[Saved data entries]
◆ ◆ ◆ ◆ ◆ ◆ ◆
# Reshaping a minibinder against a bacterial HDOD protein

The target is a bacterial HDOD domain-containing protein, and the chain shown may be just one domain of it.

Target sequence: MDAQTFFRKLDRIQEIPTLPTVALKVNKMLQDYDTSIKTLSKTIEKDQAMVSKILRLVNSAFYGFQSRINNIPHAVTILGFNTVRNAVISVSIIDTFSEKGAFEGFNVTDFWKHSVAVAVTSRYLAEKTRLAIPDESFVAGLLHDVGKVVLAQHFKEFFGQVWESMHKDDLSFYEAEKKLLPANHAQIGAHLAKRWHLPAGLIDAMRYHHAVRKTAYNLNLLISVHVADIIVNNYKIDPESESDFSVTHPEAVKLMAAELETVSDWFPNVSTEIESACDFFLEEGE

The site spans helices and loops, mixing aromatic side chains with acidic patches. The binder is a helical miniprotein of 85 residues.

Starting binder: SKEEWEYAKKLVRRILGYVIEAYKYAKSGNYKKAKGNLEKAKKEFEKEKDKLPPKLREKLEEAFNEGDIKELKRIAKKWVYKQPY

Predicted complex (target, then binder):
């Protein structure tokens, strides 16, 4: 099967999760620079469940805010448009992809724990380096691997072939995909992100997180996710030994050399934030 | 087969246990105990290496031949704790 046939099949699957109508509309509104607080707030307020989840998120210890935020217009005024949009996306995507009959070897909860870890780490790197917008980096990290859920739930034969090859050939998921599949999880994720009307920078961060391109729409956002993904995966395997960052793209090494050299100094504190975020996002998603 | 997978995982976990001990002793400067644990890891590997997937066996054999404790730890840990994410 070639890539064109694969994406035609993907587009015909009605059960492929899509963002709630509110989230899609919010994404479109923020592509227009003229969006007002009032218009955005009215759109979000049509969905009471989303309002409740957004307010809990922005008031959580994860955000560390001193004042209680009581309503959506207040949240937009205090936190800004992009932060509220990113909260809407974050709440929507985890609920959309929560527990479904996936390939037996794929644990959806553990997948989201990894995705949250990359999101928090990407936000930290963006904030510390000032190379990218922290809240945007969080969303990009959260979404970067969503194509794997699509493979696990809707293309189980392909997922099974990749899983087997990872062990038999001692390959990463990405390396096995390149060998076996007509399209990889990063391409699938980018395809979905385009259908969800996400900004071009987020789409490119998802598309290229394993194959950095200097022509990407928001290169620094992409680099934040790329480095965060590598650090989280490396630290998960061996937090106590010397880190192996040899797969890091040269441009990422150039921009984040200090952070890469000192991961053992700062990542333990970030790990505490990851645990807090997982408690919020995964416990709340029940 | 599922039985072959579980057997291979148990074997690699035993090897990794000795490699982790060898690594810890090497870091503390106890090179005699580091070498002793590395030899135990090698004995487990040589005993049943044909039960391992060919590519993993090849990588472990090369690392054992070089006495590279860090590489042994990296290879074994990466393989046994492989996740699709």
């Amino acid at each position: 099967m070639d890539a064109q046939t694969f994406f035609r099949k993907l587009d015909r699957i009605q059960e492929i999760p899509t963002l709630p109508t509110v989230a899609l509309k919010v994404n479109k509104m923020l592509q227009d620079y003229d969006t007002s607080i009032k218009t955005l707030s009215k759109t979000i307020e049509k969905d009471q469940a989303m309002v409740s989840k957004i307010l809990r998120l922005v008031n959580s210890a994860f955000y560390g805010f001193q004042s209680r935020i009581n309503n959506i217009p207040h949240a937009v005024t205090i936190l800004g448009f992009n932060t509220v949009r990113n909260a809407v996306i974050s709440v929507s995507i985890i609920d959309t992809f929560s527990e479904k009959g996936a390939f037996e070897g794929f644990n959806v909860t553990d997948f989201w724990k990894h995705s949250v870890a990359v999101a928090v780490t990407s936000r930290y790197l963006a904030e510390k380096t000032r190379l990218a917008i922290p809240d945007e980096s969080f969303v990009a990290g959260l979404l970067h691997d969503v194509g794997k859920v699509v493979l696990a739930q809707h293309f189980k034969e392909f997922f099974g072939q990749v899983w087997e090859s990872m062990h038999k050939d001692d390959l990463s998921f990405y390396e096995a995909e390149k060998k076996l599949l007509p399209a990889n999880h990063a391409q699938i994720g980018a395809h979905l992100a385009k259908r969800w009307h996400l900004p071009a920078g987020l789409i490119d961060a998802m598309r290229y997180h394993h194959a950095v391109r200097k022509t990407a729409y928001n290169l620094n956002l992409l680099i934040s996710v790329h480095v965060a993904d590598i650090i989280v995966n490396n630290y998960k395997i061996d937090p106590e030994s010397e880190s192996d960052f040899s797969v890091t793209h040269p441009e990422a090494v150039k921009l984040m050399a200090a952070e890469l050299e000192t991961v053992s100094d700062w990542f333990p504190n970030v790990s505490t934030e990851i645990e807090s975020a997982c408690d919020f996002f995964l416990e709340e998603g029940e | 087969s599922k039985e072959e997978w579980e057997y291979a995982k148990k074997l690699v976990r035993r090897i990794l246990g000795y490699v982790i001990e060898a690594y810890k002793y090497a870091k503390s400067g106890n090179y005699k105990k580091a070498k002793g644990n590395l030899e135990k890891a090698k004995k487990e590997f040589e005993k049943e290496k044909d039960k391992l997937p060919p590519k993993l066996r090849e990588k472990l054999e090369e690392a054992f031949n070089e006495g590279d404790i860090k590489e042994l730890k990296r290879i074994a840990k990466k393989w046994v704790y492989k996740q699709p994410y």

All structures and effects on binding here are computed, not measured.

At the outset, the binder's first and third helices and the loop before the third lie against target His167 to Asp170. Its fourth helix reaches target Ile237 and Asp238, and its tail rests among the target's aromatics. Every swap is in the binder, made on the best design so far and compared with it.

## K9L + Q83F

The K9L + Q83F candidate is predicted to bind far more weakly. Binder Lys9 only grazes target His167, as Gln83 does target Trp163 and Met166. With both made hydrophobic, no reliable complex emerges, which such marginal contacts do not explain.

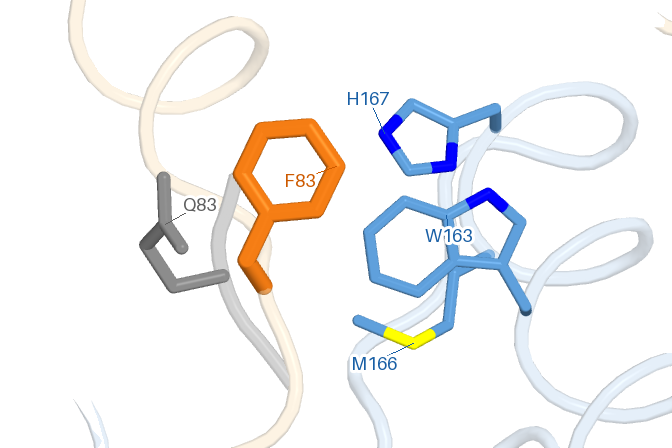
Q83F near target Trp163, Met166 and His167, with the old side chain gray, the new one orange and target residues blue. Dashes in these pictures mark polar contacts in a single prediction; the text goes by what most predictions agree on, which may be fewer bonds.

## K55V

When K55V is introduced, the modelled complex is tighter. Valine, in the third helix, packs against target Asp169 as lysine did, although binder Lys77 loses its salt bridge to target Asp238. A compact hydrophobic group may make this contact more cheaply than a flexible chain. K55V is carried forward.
◆ ◆ ◆ ◆ ◆ ◆ ◆
| Prompt |
Precisely reproduce the lines of the entries, beginning at the first and ending at the one containing "The target is". Add nothing.

| Your solution |
# Reshaping a minibinder against a bacterial HDOD protein

The target is a bacterial HDOD domain-containing protein, and the chain shown may be just one domain of it.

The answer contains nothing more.